You are in Phase 2 of a focused debate on solving C_max in HMS. Be BRUTAL. No hand-waving. Derive math. Show Rust code.

PHASE 1 FINDINGS (condensed from 5 parallel debates, 5535 lines):

DEBATE A (C_max): Binary bundling caps at N~107. Continuous-count bundling with PERMUTATION binding (not XOR) pushes to ~327 clean / ~1000 marginal (SNR=sqrt(D/2N)). XOR on counts is provably non-invertible (reduces to mod-2). Multi-centroid M=8 is mandatory for N>300. Data structure: CountCentroid{counts:[u8;D], n_items:u32}. Dual algebra: XOR-binary for single-hop, count-based for multi-hop.

DEBATE B (Holographic): Basin of attraction is massive (96.9% erasure tolerance at k=64, N=100K). BUT the cliff is sharp, not graceful. Multi-scale cascade (k={64,256,1024}) is the ONLY path to graceful degradation, with staggered cliffs. Scales MUST encode hierarchy (category/subcluster/leaf), not same identity at different densities. Attention-bundling is read-path only (write-path destroys invertibility). Storage cost: 21x for multi-scale.

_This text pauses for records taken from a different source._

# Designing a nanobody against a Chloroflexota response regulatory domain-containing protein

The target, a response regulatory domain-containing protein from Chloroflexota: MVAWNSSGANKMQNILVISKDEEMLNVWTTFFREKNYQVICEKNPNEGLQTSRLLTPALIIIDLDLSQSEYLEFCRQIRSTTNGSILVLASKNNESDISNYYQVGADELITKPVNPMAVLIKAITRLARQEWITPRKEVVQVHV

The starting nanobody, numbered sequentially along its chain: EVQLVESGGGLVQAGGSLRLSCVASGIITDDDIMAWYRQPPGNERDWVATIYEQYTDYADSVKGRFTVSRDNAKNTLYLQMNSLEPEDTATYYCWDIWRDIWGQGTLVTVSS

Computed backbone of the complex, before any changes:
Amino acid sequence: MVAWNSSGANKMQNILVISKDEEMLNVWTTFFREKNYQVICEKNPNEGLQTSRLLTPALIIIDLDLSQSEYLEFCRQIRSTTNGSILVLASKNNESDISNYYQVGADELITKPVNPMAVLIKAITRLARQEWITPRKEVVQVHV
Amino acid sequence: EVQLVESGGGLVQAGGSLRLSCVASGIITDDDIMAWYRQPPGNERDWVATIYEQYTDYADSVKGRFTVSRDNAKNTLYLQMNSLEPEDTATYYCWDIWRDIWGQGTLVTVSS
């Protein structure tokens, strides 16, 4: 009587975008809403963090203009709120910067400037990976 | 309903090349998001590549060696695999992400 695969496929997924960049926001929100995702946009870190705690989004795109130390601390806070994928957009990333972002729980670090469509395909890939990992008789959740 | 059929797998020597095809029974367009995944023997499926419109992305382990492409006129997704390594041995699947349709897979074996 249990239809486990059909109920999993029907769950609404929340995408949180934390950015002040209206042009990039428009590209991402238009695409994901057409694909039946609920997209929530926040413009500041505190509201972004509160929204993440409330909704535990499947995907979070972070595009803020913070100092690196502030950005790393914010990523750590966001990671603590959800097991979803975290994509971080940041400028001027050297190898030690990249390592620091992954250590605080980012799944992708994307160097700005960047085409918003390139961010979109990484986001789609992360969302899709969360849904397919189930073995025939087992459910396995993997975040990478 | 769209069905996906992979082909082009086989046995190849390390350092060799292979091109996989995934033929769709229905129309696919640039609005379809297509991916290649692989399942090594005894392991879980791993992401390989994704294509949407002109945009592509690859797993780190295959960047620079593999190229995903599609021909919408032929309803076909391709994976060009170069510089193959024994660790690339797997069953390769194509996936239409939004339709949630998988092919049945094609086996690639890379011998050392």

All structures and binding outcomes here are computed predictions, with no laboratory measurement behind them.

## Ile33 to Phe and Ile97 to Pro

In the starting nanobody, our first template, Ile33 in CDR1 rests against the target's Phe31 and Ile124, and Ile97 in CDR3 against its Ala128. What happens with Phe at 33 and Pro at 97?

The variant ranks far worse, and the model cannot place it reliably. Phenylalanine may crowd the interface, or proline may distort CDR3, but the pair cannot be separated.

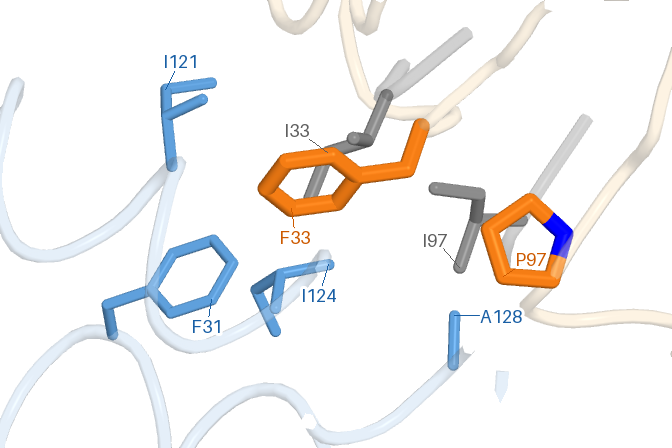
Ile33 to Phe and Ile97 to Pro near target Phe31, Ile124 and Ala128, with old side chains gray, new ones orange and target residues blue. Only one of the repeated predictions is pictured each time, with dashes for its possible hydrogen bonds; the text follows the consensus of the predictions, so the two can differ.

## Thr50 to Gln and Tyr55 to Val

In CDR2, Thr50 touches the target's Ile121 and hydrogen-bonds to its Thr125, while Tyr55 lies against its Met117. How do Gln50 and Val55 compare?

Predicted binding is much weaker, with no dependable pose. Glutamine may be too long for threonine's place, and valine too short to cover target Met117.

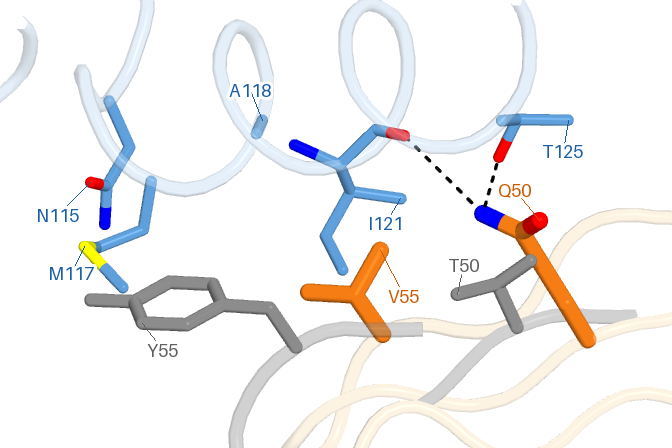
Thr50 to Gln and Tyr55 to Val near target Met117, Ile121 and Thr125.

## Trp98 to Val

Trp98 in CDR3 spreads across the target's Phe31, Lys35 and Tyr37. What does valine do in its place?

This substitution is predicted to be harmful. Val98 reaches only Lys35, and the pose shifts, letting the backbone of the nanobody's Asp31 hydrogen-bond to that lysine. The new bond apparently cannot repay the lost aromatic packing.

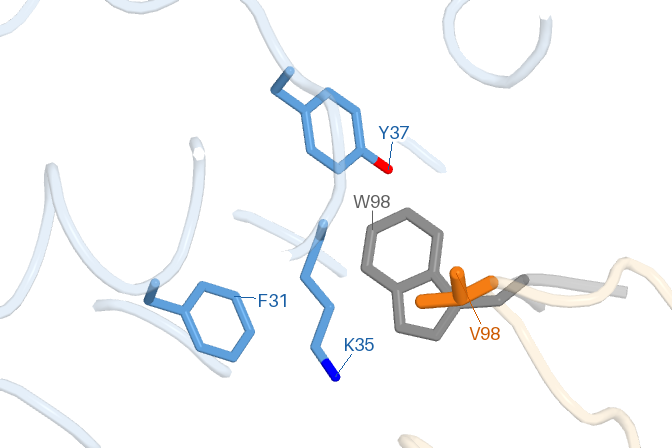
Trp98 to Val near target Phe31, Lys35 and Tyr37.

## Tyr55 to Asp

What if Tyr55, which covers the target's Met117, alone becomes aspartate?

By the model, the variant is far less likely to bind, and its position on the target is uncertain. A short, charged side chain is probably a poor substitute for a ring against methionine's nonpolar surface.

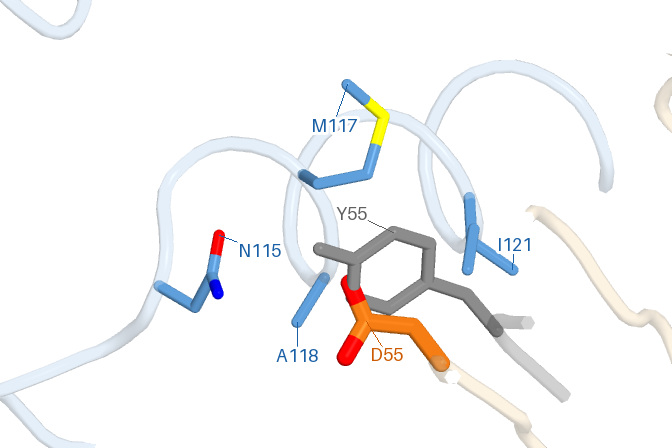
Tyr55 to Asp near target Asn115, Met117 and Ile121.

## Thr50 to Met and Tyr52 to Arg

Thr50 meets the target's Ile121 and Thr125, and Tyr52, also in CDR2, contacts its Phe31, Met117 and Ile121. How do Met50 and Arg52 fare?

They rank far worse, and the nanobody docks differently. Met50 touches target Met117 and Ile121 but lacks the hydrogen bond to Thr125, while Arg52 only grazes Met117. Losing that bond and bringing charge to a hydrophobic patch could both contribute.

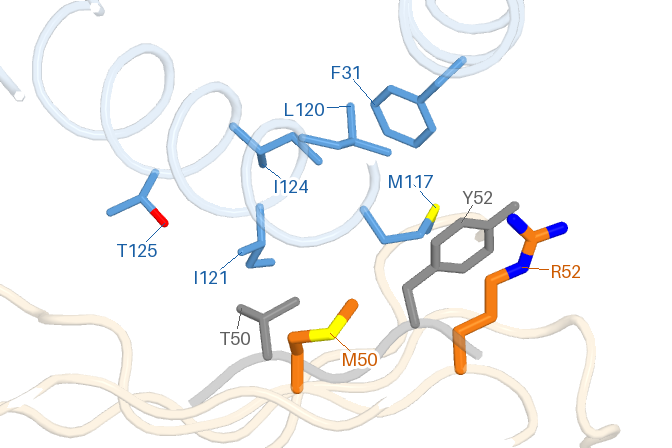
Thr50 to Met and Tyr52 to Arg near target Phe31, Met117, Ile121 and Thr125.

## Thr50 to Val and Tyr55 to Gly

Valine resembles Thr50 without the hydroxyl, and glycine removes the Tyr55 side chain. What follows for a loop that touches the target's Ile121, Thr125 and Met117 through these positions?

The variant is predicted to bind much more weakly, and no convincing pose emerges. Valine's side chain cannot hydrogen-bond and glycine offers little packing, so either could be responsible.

DEBATE C (Composition): father XOR father = 0 (self-annihilation). Composition CANNOT be derived algebraically. Must store as rule atoms: R_{F->GF} = rho_1(father) XOR rho_1(grandfather). N_safe=7 supporting triples to crystallize a rule. ~26 rules per shard before interference. Max arity=7 before recall<0.5. Hierarchical binding needs Sidon shift-schedule (cyclic shifts are commutative and BROKEN).

DEBATE D (Embeddings): Two-tier identity: fixed lexical anchor + evolving semantic vector. First-order folding ONLY (second-order collapses to rank-1). PPMI deflation at sparsification, IDF reweighting mandatory. Polysemy via context-conditioned routing (spawn new sense at Jaccard<0.25). Convergence: ~650 occurrences per word. Corpus floor: ~350M tokens. Memory: 215MB pre-convergence, 30MB steady-state for 50K words.

DEBATE E (Production): Poisoning: 55 crafted composites hijack queries at beta=0.5. Defense: Proportional IDF Clipping (3x median). Deletes: O(1) tombstone + background sweep, fan-out-charged admission control, staleness <= P_max/R_sweep. QPS: 6-10K at 10M atoms (sorted-merge, bandwidth-bound). LSM delta segments for writes. Memory: 7.43GB at 10M atoms fits 8GB budget.

CROSS-POLLINATION from other debates:
- Debate B proved the attractor basin is 96.9% wide at k=64. This means attractor cleanup on count-based frontier retrieval should be very robust.
- Debate C proved max arity=7. Multi-hop traversal with arity-7 composites means frontier nodes have ~448 active indices each. How does this affect count-centroid capacity?
- Debate D showed embeddings need 350M tokens to converge. During cold-start, the frontier vectors are noisy trigram-only. How does count-centroid handle low-quality input vectors?